Digital Molecular Design
Computer-Driven Modeling Accelerates the Development of Sustainable Materials
A violently quaking earth destroyed 17,000 houses, the falling candles initiated fires throughout the city, a tsunami devastated any remaining survivors on the beach and, finally, the subsequent looting completed the apocalyptic scenario in Lisbon on 1. November 1755.
The consternation throughout Europe in the aftermath of this disaster was enormous; Voltaire published his Poème sur le désastre de Lisbonne, in which he breaks with the optimism of an intrinsically wise world. That change in perception of the world turned out to accelerate the flywheel of modern thinking – the European Enlightenment – which became a principle of modern science.
A key benefit in this process of scientification of human society – of the data-driven anticipation of what’s to come – is that it helps us in the prevention of disasters by anticipating solutions. Traditionally, this innovative process of modern science has been based solely, or to an overwhelming degree, on experimental, empirical data. However, with the ongoing exponential speedup and scalability of supercomputers, we are now capable of producing simulated in-silico data at an accuracy matching experimental methods, but at unprecedented scale. We are facing an unsustainable future, but we have the power of modern science and especially the power of computer simulation to change the course.
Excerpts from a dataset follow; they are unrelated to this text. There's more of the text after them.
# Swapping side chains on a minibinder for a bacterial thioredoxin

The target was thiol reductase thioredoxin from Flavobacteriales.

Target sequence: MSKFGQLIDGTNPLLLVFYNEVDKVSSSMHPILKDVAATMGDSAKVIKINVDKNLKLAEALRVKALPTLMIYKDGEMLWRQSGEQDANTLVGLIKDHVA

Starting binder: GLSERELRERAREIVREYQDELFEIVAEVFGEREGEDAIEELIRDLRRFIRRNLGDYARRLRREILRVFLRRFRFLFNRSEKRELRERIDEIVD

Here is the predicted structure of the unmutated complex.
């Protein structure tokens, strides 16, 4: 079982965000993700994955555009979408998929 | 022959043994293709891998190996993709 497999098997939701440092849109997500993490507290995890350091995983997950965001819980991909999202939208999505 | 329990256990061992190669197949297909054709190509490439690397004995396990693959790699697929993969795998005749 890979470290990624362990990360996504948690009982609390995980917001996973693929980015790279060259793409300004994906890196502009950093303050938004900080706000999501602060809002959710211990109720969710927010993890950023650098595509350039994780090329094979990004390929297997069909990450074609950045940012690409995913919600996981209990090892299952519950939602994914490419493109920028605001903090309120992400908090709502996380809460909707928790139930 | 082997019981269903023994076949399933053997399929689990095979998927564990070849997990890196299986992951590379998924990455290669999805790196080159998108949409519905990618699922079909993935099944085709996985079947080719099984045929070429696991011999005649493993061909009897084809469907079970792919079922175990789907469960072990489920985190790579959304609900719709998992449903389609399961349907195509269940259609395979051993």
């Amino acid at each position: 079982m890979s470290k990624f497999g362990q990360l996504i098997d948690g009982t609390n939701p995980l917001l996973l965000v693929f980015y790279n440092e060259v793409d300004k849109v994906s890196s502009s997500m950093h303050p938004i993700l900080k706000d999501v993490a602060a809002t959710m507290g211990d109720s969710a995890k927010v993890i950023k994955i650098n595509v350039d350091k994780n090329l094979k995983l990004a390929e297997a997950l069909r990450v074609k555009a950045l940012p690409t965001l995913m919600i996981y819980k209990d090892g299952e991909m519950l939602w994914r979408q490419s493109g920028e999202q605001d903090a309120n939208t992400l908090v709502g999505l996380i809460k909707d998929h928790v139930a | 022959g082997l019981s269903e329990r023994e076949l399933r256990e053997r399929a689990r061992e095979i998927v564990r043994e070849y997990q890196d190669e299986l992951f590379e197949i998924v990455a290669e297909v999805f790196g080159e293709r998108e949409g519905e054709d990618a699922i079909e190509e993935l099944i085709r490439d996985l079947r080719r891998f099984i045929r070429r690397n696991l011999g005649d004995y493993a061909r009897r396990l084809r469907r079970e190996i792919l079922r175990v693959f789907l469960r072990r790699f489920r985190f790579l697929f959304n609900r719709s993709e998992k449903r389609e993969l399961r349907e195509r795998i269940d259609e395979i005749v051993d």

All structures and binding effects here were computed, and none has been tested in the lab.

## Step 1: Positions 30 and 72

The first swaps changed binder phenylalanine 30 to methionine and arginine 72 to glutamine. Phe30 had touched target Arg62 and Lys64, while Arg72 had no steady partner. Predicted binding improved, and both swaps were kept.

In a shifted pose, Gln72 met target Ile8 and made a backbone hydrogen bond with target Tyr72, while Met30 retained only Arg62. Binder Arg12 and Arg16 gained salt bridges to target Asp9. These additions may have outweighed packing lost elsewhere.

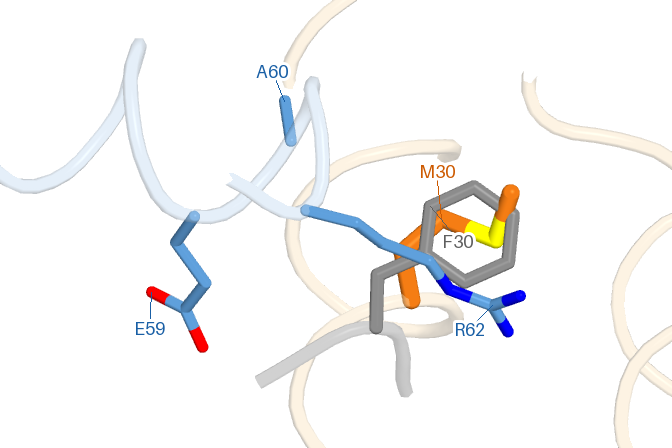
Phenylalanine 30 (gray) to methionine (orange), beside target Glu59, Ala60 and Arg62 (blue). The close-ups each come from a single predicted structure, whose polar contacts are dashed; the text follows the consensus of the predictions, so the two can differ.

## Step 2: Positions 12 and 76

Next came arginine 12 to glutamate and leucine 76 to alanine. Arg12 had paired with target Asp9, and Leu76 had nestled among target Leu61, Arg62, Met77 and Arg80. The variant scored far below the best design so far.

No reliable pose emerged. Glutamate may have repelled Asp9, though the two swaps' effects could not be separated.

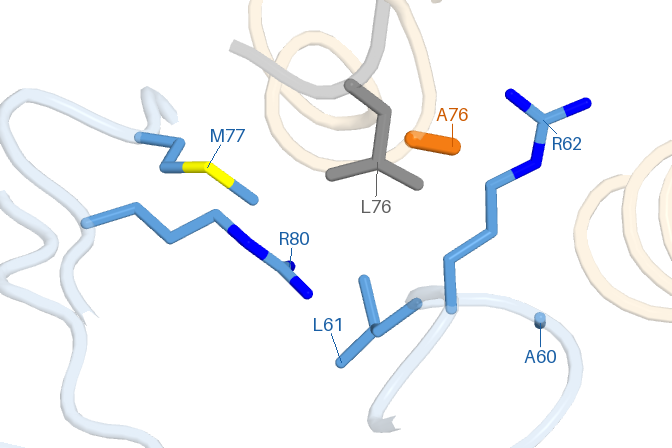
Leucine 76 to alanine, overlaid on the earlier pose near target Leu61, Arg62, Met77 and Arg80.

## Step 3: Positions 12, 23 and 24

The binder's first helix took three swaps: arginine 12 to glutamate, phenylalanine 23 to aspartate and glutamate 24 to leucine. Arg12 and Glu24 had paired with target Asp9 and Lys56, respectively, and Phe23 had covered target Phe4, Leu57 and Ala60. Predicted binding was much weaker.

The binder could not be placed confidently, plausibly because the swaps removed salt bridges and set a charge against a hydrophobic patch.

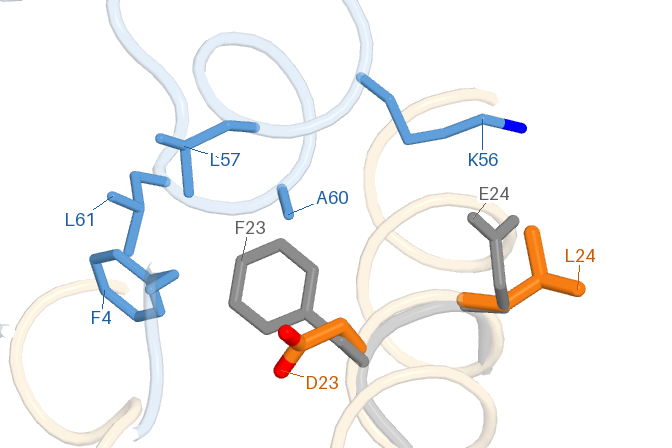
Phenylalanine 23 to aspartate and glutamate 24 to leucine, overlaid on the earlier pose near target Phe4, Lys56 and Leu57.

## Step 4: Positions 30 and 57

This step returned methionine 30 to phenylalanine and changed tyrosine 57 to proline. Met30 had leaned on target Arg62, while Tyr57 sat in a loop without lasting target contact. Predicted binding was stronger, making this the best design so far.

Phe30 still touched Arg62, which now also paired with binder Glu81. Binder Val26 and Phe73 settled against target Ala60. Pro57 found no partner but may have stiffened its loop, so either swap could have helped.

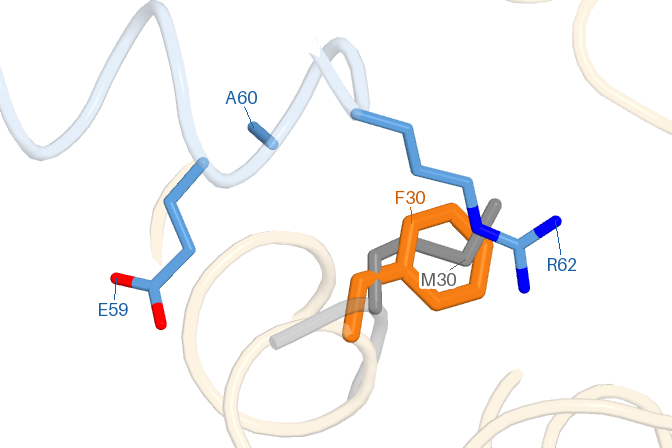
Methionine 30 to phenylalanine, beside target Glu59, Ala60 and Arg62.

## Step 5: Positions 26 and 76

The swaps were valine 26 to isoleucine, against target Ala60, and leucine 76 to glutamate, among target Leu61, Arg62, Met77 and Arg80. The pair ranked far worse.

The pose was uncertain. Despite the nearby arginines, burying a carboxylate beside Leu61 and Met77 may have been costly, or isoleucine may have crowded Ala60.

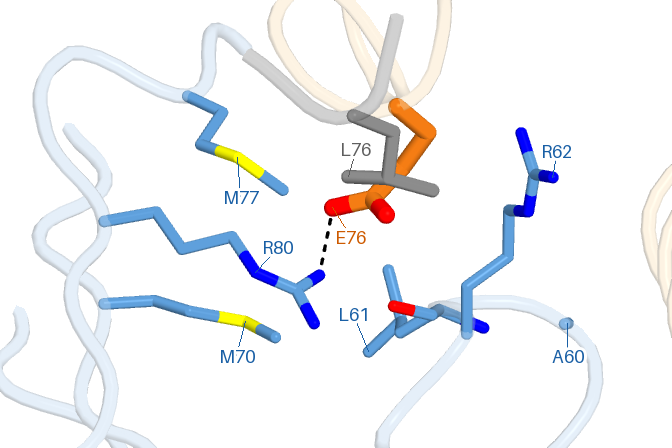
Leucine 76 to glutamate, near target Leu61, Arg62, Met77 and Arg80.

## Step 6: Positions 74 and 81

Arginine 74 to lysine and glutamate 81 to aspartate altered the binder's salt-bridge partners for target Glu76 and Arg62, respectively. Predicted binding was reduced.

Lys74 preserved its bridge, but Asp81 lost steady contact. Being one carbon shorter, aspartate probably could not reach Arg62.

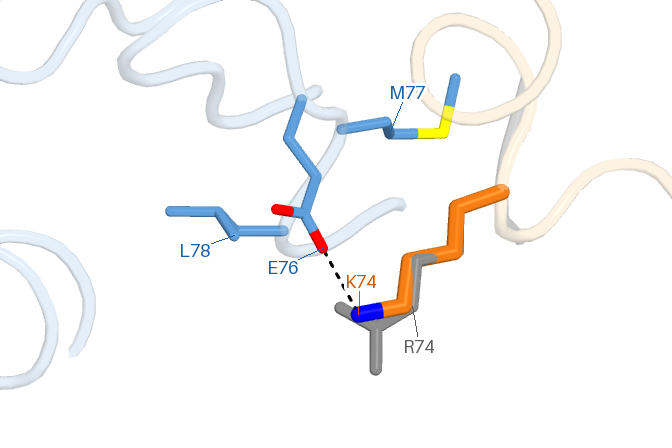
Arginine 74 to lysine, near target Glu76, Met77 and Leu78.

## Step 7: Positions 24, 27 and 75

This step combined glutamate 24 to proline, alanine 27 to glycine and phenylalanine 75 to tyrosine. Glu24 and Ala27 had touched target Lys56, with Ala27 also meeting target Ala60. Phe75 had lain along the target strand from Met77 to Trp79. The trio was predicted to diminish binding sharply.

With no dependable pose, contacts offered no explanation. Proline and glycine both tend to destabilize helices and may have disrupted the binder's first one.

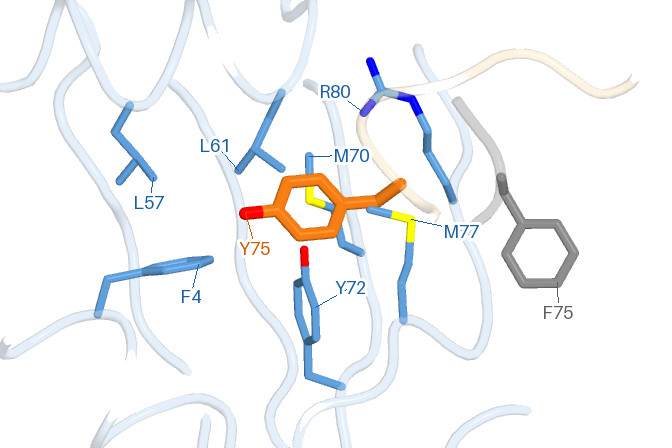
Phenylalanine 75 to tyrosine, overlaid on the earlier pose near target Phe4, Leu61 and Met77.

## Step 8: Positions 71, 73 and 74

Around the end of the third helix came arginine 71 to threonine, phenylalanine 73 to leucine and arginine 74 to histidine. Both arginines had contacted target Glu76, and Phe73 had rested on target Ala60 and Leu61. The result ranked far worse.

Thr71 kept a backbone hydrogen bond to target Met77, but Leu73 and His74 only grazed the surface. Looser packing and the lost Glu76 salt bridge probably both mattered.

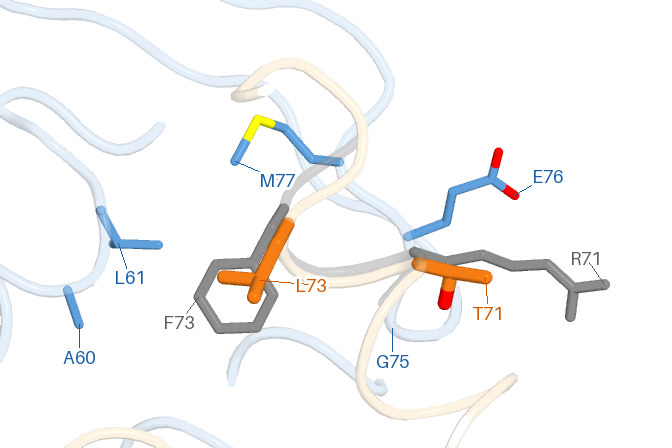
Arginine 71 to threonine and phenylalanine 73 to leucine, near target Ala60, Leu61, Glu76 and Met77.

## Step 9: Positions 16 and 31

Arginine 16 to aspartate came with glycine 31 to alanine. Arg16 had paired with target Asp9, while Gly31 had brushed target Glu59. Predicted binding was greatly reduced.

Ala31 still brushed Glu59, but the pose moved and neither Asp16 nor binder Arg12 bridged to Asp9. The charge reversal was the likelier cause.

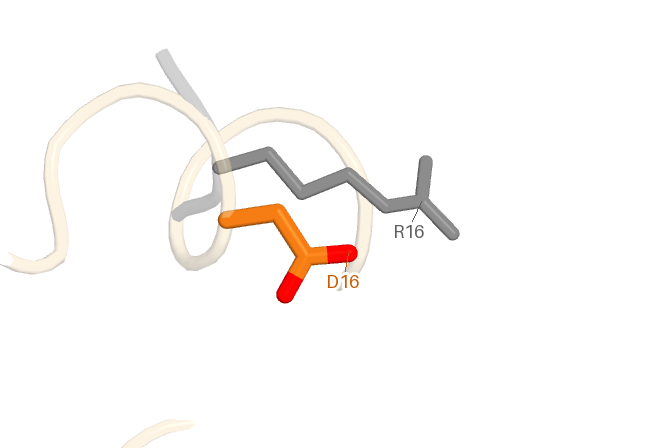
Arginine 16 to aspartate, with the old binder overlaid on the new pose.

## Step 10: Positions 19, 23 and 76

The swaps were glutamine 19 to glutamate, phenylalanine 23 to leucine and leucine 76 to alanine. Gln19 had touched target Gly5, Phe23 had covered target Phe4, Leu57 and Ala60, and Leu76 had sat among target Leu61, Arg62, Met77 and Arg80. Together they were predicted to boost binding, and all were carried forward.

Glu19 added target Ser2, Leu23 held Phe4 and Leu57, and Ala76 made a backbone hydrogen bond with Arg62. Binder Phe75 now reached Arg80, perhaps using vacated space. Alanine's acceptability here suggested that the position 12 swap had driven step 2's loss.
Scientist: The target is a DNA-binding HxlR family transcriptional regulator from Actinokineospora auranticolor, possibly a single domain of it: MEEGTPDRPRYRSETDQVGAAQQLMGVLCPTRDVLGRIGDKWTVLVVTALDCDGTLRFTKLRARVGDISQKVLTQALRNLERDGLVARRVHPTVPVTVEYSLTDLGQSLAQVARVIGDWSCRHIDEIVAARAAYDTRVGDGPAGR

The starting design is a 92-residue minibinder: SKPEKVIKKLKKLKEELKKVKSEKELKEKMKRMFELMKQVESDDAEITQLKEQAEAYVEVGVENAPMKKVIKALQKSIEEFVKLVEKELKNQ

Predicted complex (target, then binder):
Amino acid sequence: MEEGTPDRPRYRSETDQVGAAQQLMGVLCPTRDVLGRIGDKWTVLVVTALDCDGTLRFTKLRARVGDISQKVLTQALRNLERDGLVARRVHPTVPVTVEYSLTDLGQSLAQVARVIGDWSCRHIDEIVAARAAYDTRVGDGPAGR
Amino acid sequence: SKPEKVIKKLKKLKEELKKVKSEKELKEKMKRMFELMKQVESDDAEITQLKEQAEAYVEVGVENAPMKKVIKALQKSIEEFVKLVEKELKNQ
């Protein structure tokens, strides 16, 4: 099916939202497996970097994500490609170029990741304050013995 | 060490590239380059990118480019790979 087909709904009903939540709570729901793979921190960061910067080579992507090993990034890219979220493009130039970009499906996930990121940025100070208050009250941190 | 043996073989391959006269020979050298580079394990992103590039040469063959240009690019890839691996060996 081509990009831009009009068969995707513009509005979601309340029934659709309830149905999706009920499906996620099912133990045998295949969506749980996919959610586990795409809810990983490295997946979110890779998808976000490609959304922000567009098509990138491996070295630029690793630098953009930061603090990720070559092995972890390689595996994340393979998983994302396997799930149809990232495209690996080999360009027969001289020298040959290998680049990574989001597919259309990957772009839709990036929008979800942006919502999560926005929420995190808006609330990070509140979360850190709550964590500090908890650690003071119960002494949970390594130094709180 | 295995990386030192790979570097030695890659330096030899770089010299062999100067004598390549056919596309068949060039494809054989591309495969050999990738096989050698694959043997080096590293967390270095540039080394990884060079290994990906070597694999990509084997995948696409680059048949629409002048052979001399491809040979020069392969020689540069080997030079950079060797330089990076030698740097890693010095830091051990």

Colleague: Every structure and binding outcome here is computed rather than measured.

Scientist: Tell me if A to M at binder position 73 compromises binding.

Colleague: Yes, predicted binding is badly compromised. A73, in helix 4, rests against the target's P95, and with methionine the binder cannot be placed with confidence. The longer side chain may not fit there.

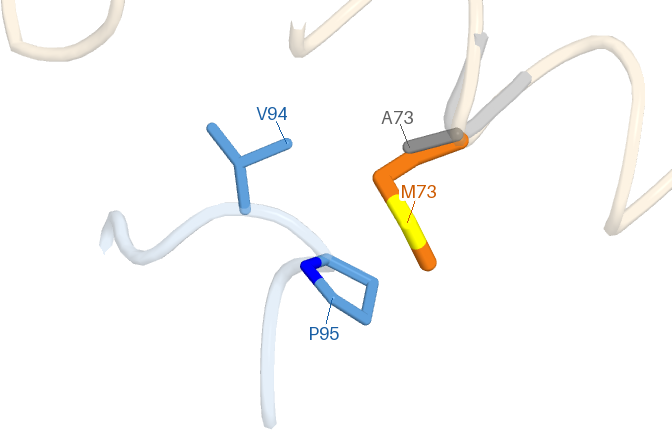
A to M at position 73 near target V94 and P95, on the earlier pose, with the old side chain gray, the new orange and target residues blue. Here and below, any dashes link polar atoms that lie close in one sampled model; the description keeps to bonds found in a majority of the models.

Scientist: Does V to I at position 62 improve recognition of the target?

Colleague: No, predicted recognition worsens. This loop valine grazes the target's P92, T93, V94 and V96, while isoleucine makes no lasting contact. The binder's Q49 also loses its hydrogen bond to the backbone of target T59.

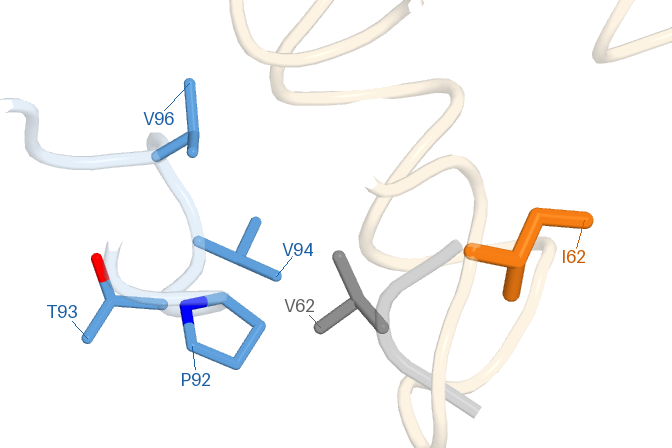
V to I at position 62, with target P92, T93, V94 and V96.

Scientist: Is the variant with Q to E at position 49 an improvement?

New Materials for the "Green Deal”
With the goal to build a more sustainable and circular economy, the European Union signed the “Green Deal”. While potentially revolutionary in its impact, the Green Deal presents a disruption to the entire chemical process chain and its associated industries. Chemicals which have been used for decades can no longer be employed and manufacturers are challenged to find sustainable replacements. We need new materials, and we need them fast. Fortunately, the continual march of scientific progress promises faster answers than in the past.
Computer-driven molecular design, with its ability to generate massive quantities of simulated data, facilitates entry into new frontiers of chemical discovery for novel materials. It brings the promise of speed, accuracy and allows us to scan through large molecular space to triage down and experimentally test only the most promising molecules.
The potential methodologies for computer-driven molecular design are varied, with algorithms that have been under persistent scientific development for decades. The approaches can be broken down into two categories:
1. Knowledge-based machine learning, what for better or worse is now often referred to as AI. This has received a lot of attention recently because of its ability to beat humans at chess and Go, recognize faces in photos almost as well as humans, and drive cars almost as well as humans – so the obvious question is: how good is it at designing novel molecules?
2. Rigorous, first principles physics-based models that accurately describe the true physics underlying the molecular properties. This requires major advances in the underlying science of molecular interactions and also major advances in compute power.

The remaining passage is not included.